Si l’on examine le numéro du 18 octobre 1971 avec en couverture le "Dossier avortement", avec des votes pour et contre et un reportage à Londres, "sanctuaire en faveur de l'avortement". Le rédacteur Willy De Nolf, écrivait dans son éditorial : "Il y a un tournant dans l'opinion publique et parmi les législateurs de certains pays".

Knack n’était pas lié aux trois grands "piliers", correspondant aux trois partis politiques traditionnels (chrétien, libéral, socialiste), organisant la société belge de l'époque. 

Sur ce pluralisme, l'actuel rédacteur en chef Bert Bultinck écrit dans le numéro célébrant les 50 ans du magazine: "C'est l'un des aspects dans lesquels Knack était en avance sur son temps, et les politiciens ont certainement dû s'y habituer. Ce dernier n'a pas fondamentalement changé. Aujourd'hui encore, la rédaction se heurte régulièrement à l'establishment politique, qui prétend valoriser la liberté d'expression, mais devient irritable lorsque Knack n'écrit pas ce que les politiciens aimeraient lire sur eux-mêmes".

Journalisme d’investigation

Knack aura aussi été un pionnier du journalisme d’investigation en Flandre, avec des reporters comme Frank De Moor et Walter De Bock, entre autres, qui se sont penchés sur les agissements de l'ancien Premier ministre Paul Vanden Boeynants ou du bourgmestre de Knokke, Leopold Lippens. Ou dans le trafic d'êtres humains, comme Chris De Stoop. Plus récemment, il y a eu les révélations des "Panama papers".

 Knack a toujours accordé beaucoup de place pour les reportages à l’étranger, mais aussi à la science et à la culture, dès le début, avec des interviews et des critiques. Patrick Duynslaegher a fait connaître le journalisme cinématographique critique à un large public. En 1985, le Knack Weekend (style de vie) a été ajouté, avec Tessa Vermeiren, et depuis 2000, le Knack Focus (culture et médias) a été ajouté.
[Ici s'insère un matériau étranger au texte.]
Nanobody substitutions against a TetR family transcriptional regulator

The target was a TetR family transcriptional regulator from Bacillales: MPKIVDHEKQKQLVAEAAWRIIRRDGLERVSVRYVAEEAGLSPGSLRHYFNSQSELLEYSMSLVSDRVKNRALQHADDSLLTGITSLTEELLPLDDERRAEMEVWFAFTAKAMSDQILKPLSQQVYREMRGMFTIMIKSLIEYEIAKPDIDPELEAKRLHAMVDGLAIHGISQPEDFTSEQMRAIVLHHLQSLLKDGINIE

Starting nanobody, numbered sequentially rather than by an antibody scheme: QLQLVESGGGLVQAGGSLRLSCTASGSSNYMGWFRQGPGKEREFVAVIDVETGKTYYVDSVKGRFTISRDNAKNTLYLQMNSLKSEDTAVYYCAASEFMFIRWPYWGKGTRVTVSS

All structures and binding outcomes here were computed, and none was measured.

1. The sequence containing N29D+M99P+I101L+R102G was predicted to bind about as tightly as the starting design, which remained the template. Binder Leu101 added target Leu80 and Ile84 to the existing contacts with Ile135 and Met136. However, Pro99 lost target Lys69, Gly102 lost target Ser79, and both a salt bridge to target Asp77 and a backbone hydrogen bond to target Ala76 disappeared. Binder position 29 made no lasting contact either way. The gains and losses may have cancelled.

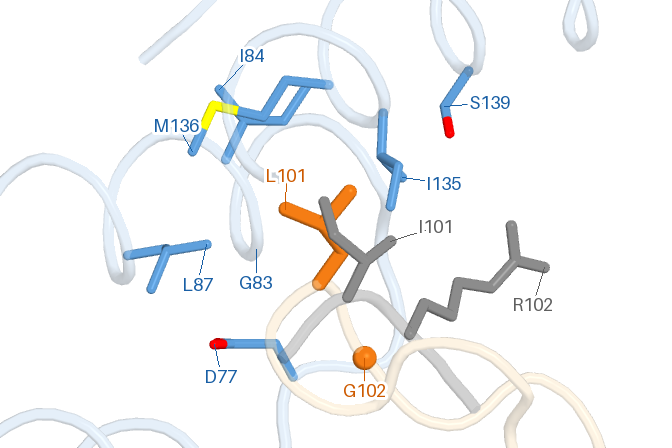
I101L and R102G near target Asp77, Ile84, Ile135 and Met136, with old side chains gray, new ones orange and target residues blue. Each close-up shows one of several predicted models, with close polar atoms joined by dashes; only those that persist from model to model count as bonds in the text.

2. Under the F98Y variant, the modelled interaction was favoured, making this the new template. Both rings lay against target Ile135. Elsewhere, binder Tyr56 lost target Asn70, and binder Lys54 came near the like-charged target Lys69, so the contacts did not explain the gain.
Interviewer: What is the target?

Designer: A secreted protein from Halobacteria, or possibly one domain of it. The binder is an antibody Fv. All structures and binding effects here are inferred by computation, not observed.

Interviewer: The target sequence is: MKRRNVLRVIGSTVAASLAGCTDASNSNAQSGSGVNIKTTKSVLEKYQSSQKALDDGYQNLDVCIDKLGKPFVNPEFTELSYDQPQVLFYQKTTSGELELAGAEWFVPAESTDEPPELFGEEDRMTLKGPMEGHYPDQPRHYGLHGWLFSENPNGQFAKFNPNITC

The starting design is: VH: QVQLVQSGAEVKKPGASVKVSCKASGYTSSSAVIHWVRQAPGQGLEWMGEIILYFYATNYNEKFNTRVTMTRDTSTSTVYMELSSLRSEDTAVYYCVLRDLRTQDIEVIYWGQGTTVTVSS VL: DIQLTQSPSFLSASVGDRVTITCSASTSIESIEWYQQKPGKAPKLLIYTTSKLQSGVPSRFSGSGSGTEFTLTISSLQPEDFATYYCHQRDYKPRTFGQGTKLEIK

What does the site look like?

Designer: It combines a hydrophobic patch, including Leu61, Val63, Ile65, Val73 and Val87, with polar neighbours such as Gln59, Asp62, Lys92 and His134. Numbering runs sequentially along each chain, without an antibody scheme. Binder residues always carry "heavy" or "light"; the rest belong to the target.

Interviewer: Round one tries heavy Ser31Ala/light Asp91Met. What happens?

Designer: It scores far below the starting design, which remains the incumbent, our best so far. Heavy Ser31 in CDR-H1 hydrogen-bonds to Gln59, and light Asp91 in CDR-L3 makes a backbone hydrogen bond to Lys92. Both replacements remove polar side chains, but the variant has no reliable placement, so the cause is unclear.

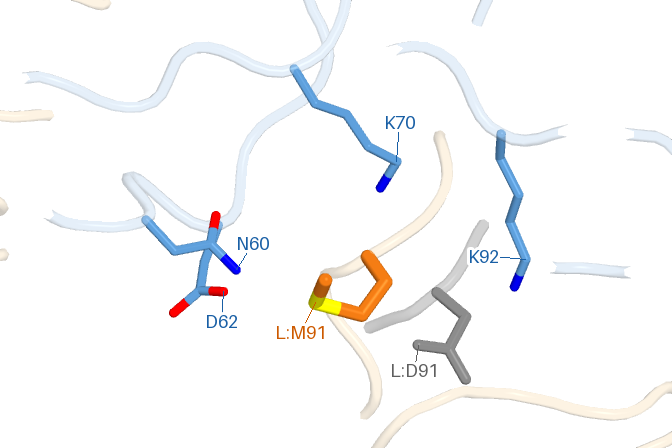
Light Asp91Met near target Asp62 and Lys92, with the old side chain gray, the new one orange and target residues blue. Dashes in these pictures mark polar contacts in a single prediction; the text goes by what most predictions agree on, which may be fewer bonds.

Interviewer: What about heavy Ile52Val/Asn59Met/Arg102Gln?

Depuis un demi-siècle, Knack a plus ou moins le même logo et la couverture n’a pas beaucoup changé. A l'heure de l'Internet, le magazine papier tient bon avec, selon les derniers chiffres du CIM (Centre d'Information sur les Médias), 98 809 exemplaires diffusés, la plupart destinés aux abonnés. 

Roularta Media, qui peu après Knack a également lancé le magazine économique Trends, auquel est venu s'ajouter plus tard le Sportmagazine, a commandé l'automne dernier une nouvelle presse rotative de 12,5 millions d'euros, non seulement pour imprimer ses propres magazines, mais aussi de nombreuses autres publications. Le magazine papier ne semble donc pas encore mort.